2. Remove the cauliflower leaves and the tough end of the stalk. Use a food processor (the S-curved blade or grater attachment) or the coarse side of a grater to grate the cauliflower into rice-size pieces.
3. In a non-stick skillet, over medium heat, add 1 tbsp. of nutiva red palm oil to the pan. Once warm, add the the grated cauliflower with 1 tbsp. of water, and stir to mix.

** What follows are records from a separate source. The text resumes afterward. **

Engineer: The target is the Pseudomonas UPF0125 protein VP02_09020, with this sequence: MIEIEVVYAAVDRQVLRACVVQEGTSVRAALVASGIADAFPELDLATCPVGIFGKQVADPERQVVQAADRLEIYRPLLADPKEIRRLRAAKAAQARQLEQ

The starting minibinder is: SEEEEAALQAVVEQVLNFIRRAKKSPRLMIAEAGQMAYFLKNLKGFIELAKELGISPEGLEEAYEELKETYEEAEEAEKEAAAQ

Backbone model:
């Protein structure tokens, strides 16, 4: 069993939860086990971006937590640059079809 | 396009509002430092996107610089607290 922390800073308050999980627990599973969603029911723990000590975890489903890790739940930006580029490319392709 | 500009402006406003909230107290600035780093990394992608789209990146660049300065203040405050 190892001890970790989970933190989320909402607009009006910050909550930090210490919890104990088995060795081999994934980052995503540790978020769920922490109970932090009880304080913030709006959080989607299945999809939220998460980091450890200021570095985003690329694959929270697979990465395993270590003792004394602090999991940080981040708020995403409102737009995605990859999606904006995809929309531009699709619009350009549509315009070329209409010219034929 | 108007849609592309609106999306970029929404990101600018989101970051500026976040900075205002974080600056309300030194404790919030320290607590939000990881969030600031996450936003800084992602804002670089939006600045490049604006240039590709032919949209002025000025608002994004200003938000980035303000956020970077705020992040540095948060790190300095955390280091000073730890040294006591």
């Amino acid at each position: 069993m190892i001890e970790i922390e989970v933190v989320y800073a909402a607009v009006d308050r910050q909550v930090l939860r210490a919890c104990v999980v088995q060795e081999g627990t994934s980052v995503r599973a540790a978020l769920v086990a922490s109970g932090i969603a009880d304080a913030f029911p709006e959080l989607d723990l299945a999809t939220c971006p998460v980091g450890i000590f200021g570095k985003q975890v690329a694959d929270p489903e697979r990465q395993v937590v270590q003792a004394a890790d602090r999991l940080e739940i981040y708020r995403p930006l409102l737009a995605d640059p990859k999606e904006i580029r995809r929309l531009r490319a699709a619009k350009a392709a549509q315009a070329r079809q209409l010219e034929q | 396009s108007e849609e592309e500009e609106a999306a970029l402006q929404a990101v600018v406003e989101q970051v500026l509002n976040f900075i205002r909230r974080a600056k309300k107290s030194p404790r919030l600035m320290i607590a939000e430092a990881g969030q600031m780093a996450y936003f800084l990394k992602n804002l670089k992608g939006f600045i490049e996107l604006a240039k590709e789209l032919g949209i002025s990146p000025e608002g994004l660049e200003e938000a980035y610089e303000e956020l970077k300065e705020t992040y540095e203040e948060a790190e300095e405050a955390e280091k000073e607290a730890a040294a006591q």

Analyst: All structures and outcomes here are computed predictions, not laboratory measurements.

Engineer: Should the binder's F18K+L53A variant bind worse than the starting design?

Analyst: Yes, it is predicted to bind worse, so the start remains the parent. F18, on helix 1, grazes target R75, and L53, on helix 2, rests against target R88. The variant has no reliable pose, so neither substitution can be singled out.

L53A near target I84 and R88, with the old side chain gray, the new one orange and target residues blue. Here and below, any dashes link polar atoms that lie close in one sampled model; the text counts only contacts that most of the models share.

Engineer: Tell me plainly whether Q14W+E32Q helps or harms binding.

4. Cook over medium heat, with the lid on, to let the grated cauliflower steam for 4 to 5 minutes until tender but still with a little bite. Check after 3 to 4 minutes to make sure there is still enough water in the bottom of the pan to stop the cauliflower from sticking. Once finished, remove from the heat and set aside.
5. In a small non-stick skillet, add 1 tbsp. of nutiva red palm oil and once it becomes hot add the pine nuts. Stir constantly for 2-3 minutes. They will cook fast; be careful not to burn. Remove and place on a paper towel to release excess oil.
5. In a large mixing bowl add the kale, cauliflower rice, radishes, avocado, and mix with the turmeric tahini dressing. Finish with the toasted pine nuts, parsley, and sprinkle the hemp seeds on top. Give it a light toss. Enjoy!